但其实北大的这个生日背后,还隐藏了不少不为外界所知的故事,有些故事甚至都成了猜不透的谜。今天推送的这篇文章,出自北京大学中文系教授陈平原之手,是一篇刊载在1997年《读书》228期的旧文。北大校庆,为何改期? 北京大学最大的“身世之谜”,除了戊戌年间的创立,当属校庆的改期。前者因年代久远,资料匮乏,难以辨证尚在情理之中;后者近在咫尺,其时北大早已名扬四海,档案制度也相当完备,居然也会“失考”,大大出乎我意料之外。考过北大的诞辰(参见《北京大学:从何说起》,刊《读书》一九九八年一期),连带讨论一下校庆的改期,本以为乃举手之劳,没想到竟“马失前蹄”。

依照常规,第一步的工作,便是了解当事人的意见。即当初将北大的校庆纪念日,从沿用多年的十二月十七日改为五月四日,理由何在。可就是这第一步,已经让我“大跌眼镜”。好几回峰回路转,答案似乎就在眼前,转眼间,又消失在云雾山中。直到落笔为文的今日,也只是依据蛛丝马迹略作推断,不敢说已得确解。真希望掌握此中奥秘的朋友,能够公开发言。在我看来,此乃了解五十年代以后北大命运的一把钥匙,不可掉以轻心。
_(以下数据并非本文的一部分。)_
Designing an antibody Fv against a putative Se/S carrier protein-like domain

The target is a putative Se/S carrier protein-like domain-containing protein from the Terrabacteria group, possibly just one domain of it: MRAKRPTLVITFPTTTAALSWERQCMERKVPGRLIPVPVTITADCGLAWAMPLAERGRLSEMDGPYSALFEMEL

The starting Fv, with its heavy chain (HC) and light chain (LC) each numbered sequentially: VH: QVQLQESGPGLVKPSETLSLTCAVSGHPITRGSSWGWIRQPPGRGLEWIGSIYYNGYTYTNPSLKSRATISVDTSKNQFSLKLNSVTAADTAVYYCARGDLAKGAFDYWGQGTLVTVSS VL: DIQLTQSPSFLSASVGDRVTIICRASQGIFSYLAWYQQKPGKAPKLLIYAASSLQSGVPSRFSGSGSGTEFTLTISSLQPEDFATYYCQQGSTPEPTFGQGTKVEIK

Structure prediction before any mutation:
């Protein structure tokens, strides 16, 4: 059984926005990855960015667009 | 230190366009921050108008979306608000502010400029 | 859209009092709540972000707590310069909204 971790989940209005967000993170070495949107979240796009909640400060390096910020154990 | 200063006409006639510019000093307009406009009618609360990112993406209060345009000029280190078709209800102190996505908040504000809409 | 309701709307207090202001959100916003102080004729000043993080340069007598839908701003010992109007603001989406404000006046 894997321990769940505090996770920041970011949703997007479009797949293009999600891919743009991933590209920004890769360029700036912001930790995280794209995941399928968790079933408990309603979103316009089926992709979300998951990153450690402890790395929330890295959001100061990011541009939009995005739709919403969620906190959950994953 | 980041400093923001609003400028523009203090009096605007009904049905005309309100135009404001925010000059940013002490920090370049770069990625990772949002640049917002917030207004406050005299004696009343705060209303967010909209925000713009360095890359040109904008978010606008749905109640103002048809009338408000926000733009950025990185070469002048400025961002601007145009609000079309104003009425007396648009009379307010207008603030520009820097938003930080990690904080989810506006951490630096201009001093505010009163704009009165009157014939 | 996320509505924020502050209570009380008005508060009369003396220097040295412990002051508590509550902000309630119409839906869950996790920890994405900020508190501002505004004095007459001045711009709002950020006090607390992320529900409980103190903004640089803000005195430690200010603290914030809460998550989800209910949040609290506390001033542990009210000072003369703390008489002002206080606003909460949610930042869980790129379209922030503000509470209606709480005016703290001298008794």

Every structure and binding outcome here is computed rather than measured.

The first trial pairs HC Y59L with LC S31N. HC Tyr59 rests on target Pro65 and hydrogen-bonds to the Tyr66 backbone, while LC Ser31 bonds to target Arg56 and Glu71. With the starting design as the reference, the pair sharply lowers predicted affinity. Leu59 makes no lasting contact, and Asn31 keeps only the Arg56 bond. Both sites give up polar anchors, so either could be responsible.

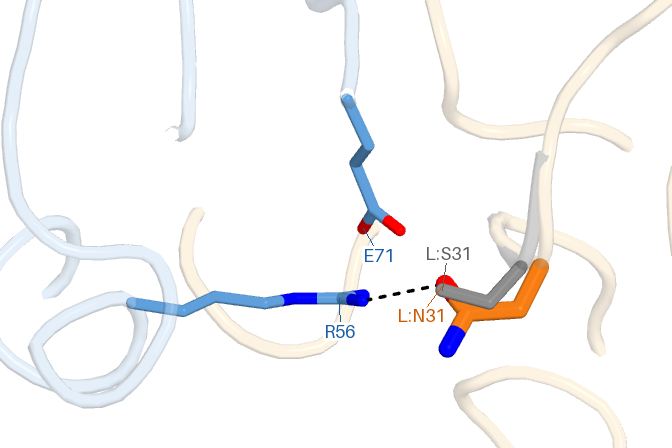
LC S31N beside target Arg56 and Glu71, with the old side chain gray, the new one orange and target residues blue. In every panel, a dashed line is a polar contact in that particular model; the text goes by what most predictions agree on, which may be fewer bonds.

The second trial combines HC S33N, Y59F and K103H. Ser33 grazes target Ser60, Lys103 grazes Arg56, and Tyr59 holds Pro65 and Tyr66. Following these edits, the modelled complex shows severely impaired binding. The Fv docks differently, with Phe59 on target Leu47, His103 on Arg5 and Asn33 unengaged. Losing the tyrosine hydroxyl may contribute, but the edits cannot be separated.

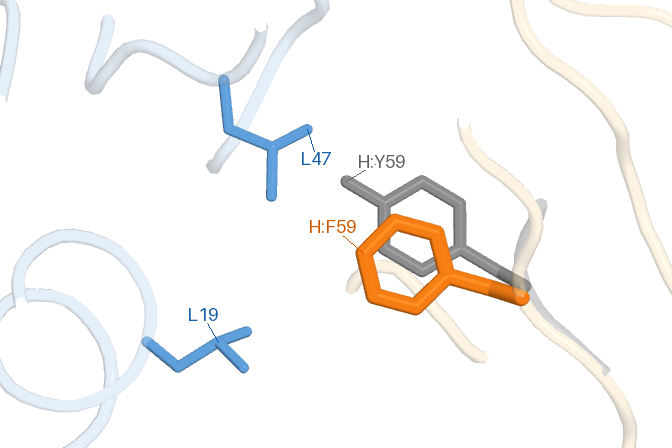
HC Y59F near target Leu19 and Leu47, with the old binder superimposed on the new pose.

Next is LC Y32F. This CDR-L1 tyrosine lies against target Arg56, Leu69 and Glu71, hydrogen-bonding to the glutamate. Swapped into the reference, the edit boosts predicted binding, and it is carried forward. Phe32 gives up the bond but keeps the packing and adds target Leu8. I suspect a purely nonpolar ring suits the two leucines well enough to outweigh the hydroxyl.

关注北大校庆改期的,我肯定不是第一个——起码校史专家就无法回避。因而,不妨先倾听专家们的意见。可惜的是,八十年代出版的《北京大学校史》,只叙述到一九四九年为止;其他涉及五十年代以后北大命运的出版物,也不屑于纠缠此等“小事”。好不容易在《今日北大》(北京大学出版社,一九八八)中,找到了如下含糊其辞的描述:

一九四九年五月四日,即“五四”运动三十周年时,北大成立了由教授、教师和学生代表共二十三人组成的校务委员会,著名哲学家、教育家汤用彤教授任主任。为继承和发扬“五四”光荣传统,此后,北京大学将每年的五月四日作为校庆日。

这段话给人的印象是:北大校庆的改期,是在一九四九年或一九五零年。遍查这两年的《人民日报》以及《北大周刊》,有校务委员会成立的详细报道,却未见改变校庆纪念日的只言片语。相反,第21期《北大周刊》(一九四九年十二月十六日)刊出汤用彤、罗常培纪念校庆五十一周年文章;第22—23期《北大周刊》(一九五零年二月一日)报道北大师生举行校庆纪念集会,马叙伦、徐特立发表讲话。另外,第62期《北大周刊》(一九五零年十二月十六日)上,也有校庆五十二周年活动的预告。也就是说,起码在这两年内,北大仍坚持在十二月十七日举行校庆纪念。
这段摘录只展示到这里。